If you’re still juggling spreadsheets and guesswork, it’s time to wise up. Today’s leaders are using inventory management software manufacturing systems that do more than track—they predict, sync, and simplify. The best manufacturing and inventory software doesn’t just organize—it helps you outsmart shortages and sharpen your raw material stock management.
Don’t wait for a wake-up call. If you want smoother operations, faster decisions, and fewer fire drills, get serious about inventory now. Businesses that adapt will thrive—those that don’t? They’ll be left picking up the pieces. So, are you running your stock—or is your stock running you?
FAQs
What’s the best way to manage inventory for a growing business?

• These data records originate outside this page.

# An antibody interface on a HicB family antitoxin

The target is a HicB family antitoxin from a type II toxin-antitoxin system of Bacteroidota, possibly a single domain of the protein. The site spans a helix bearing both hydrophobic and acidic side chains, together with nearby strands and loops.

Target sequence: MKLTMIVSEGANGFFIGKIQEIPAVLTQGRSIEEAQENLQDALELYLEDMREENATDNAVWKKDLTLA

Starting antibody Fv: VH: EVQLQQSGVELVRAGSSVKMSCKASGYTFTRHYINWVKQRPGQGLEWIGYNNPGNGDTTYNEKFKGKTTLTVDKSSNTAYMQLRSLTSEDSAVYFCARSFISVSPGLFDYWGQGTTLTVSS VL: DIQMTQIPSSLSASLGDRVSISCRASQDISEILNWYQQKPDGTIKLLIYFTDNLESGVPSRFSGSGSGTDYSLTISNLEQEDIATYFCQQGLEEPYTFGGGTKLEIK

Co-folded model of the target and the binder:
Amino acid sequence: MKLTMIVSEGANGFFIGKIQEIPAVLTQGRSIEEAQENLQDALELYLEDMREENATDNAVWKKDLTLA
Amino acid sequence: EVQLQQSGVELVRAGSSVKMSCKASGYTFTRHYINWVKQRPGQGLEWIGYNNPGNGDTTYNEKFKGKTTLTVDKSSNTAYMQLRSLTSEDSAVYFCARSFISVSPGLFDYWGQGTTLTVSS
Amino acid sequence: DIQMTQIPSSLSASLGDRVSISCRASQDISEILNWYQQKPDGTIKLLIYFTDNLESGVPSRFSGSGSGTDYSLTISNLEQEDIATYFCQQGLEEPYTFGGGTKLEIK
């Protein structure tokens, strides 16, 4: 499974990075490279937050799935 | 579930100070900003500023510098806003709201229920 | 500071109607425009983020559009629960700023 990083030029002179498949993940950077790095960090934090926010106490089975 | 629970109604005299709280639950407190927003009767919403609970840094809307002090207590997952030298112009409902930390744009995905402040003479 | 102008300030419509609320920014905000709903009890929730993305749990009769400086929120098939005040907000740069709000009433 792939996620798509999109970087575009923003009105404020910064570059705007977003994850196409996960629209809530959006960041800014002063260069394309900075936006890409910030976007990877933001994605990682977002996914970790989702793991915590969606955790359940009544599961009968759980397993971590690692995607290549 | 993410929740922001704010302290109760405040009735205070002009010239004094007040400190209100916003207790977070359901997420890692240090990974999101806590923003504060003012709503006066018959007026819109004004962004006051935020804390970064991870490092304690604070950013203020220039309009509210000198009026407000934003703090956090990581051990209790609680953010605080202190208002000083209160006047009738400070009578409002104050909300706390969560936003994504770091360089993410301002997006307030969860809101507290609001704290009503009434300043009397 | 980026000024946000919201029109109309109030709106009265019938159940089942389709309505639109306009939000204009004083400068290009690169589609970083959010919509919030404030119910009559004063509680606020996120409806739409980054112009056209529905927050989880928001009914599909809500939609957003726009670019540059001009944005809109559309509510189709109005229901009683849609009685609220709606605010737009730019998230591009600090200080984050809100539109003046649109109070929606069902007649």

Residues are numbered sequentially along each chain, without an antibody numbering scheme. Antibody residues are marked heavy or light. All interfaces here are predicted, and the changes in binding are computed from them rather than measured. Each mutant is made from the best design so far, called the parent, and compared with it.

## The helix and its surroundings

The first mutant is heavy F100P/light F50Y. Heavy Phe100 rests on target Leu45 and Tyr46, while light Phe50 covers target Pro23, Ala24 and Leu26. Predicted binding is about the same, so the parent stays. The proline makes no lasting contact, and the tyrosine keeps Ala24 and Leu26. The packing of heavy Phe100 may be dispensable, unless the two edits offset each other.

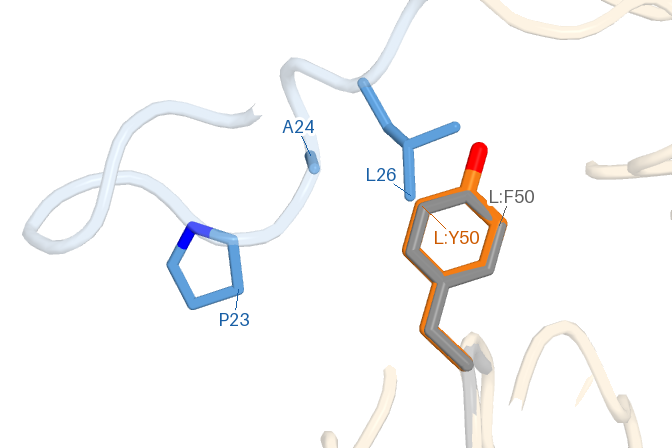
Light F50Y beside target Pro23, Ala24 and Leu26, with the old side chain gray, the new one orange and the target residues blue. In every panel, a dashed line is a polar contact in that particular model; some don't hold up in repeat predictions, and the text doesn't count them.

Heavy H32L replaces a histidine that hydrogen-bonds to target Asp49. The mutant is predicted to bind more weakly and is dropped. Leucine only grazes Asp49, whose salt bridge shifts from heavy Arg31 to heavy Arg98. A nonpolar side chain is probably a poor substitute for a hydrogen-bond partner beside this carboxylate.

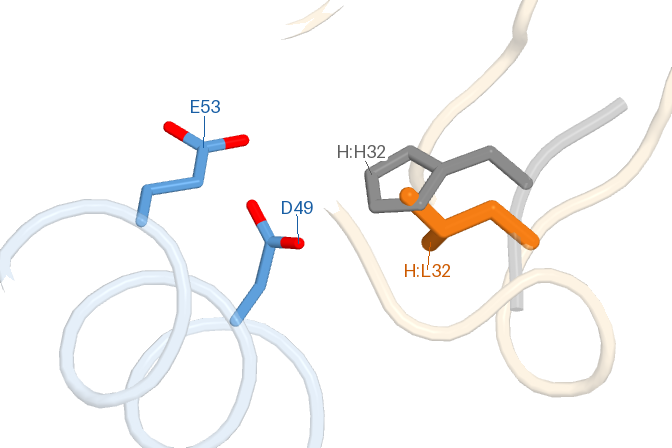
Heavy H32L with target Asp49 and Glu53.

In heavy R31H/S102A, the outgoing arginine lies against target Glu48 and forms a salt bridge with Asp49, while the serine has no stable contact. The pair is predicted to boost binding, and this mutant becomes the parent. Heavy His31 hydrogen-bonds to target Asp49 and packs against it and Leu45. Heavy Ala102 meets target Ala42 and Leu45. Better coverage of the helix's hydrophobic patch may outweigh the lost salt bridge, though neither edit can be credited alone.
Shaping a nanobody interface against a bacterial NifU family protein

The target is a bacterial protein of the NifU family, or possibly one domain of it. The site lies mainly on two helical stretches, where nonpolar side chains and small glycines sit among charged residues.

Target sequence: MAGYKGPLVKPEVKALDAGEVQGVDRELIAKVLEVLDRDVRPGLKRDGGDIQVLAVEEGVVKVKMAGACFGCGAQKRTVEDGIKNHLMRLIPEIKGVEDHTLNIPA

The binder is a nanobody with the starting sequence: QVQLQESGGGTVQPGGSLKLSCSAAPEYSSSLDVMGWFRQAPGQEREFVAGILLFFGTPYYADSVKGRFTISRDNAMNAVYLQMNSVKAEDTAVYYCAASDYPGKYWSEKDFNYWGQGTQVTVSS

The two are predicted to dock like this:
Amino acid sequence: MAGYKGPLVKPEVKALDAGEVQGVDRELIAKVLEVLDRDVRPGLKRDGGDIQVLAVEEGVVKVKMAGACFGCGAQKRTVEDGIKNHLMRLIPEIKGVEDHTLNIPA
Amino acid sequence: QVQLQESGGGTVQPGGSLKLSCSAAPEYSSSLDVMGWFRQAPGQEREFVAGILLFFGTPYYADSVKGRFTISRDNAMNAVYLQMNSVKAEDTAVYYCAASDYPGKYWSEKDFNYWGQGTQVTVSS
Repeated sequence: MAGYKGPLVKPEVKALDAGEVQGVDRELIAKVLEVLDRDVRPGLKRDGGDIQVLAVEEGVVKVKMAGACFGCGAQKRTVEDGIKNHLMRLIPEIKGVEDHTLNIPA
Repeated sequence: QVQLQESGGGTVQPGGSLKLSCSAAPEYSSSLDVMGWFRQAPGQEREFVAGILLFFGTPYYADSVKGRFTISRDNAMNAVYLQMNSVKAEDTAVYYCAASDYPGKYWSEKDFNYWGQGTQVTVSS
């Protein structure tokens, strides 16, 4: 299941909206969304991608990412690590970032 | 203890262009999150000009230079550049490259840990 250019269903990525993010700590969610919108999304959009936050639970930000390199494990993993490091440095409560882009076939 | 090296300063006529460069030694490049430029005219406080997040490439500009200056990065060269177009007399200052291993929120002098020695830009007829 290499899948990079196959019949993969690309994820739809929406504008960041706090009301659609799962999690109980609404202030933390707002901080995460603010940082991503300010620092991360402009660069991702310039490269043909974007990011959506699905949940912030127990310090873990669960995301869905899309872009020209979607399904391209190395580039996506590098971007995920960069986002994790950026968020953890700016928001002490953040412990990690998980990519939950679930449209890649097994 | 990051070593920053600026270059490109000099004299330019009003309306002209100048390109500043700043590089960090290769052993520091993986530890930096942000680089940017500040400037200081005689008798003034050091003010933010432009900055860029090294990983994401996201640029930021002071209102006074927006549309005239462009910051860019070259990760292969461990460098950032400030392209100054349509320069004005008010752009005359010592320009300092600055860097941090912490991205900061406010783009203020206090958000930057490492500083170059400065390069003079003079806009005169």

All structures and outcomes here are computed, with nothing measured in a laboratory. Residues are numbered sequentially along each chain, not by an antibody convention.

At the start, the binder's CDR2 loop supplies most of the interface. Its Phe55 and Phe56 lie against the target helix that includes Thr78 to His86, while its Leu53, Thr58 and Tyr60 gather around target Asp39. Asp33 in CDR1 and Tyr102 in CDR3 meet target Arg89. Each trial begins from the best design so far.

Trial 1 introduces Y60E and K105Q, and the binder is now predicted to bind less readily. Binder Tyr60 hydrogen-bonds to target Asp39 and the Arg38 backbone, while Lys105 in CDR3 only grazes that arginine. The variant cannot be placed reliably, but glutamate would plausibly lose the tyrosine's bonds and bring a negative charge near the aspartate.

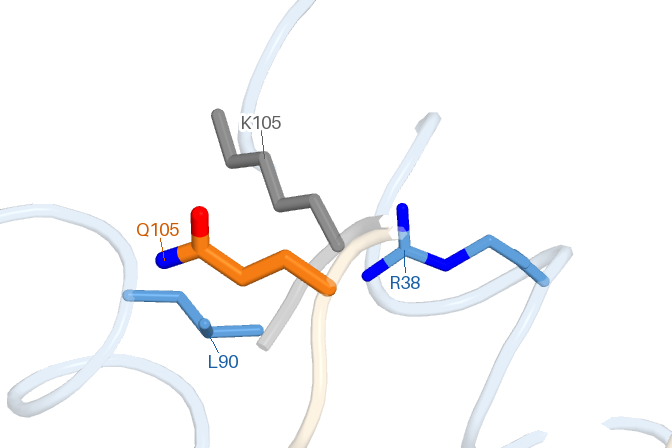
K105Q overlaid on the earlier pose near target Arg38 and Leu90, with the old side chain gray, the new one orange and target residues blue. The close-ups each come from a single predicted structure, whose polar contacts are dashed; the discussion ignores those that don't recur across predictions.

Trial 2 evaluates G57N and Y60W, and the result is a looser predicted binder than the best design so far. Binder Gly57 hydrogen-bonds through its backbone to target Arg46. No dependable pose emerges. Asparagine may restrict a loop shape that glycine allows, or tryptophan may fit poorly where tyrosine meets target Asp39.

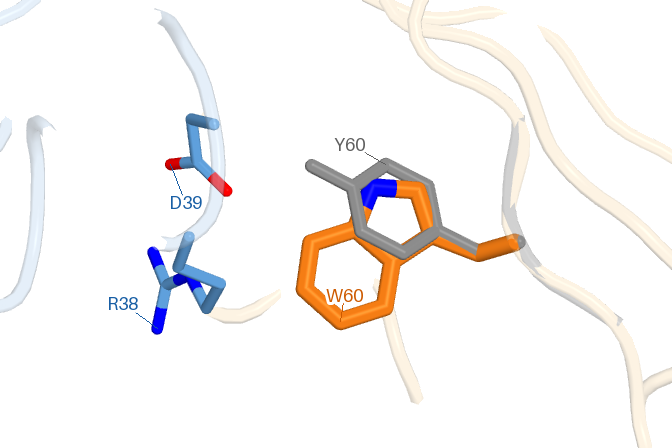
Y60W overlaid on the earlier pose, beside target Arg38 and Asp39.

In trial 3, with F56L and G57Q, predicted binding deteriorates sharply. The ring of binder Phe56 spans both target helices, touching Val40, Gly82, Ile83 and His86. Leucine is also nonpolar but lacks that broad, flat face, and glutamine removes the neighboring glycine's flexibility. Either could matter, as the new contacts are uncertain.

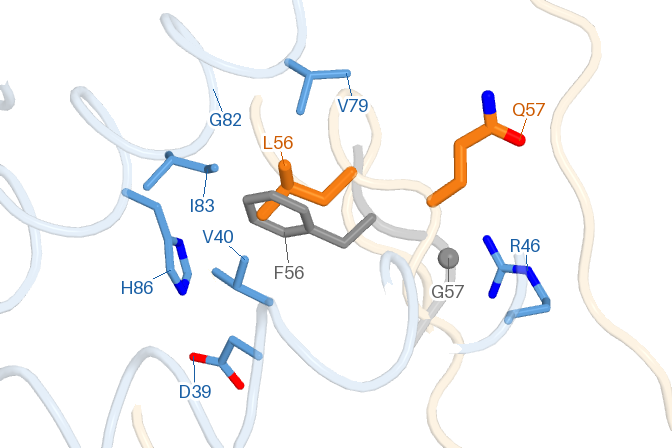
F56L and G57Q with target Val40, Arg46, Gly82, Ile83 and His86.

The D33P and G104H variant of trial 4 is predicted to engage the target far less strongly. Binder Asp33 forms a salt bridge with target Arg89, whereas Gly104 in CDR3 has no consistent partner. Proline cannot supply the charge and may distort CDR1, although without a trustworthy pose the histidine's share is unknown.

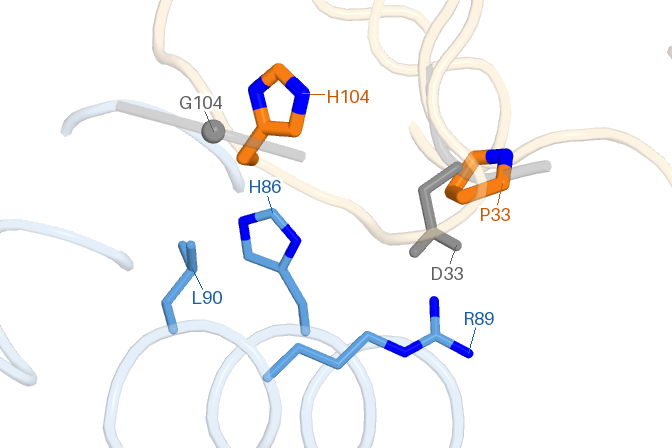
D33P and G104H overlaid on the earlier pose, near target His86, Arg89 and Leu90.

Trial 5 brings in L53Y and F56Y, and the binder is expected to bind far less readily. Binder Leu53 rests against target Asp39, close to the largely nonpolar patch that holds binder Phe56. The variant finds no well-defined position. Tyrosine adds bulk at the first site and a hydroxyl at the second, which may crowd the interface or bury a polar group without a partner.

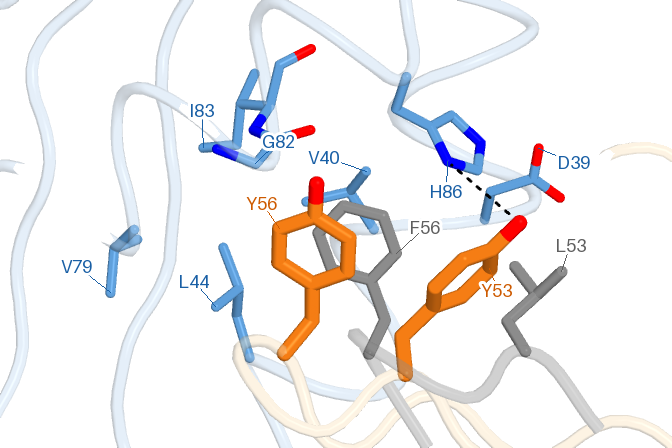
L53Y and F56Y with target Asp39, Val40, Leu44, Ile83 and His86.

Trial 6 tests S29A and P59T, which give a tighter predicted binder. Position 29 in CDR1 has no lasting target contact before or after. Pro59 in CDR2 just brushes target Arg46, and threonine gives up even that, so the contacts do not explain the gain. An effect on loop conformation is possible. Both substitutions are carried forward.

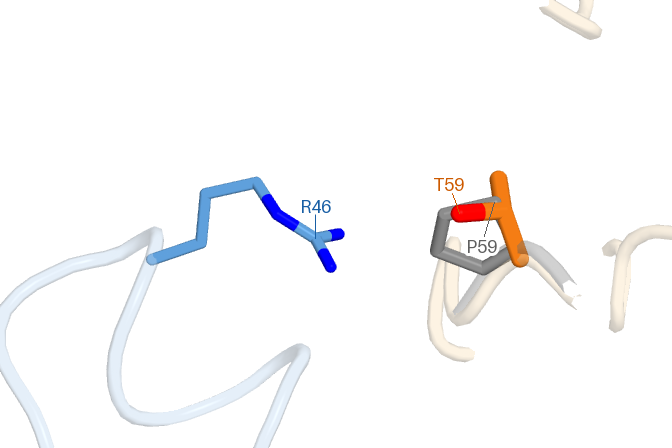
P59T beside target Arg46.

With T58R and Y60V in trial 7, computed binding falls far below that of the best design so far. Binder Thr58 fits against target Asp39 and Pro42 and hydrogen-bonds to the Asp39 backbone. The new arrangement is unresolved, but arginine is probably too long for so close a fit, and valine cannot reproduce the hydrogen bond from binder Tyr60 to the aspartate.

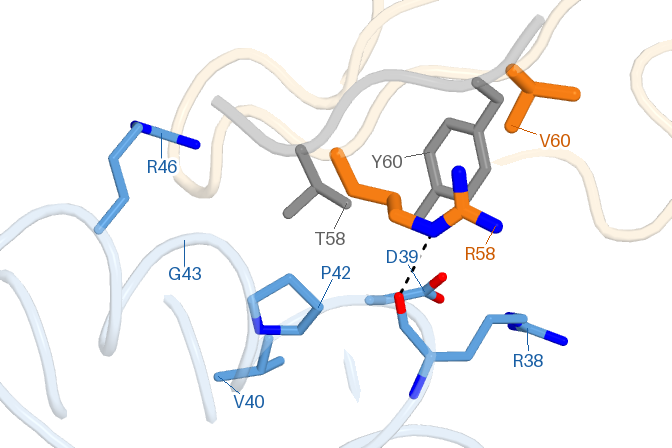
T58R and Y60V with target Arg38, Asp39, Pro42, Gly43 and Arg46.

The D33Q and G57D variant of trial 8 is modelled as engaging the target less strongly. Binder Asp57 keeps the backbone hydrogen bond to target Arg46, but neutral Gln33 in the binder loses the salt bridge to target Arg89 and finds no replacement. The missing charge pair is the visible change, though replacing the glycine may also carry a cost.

The best way to manage inventory is to use a reliable system that tracks stock levels in real time, sets reorder points, and provides sales forecasting. This helps you avoid overstocking and stockouts. Many companies turn to inventory management software to streamline processes and make smarter decisions.
Why is inventory stocking important for small businesses?
Inventory stocking helps ensure you always have the right products available when customers order. Poor stocking can lead to missed sales or wasted money on slow-moving items. A good stocking plan keeps your shelves balanced—enough to meet demand, but not so much that it ties up cash.
What can happen if you keep running out of inventory?
Running out of inventory can result in lost sales, upset customers, and damaged reputation. It can also delay production if you’re a manufacturer. Repeated stockouts often push customers toward competitors who always have products ready.
How can a company improve its inventory management practices?
Strong company inventory management starts with organizing storage, labeling items clearly, tracking data accurately, and reviewing stock regularly. Investing in modern tools can improve forecasting, reduce waste, and help teams make faster, smarter decisions.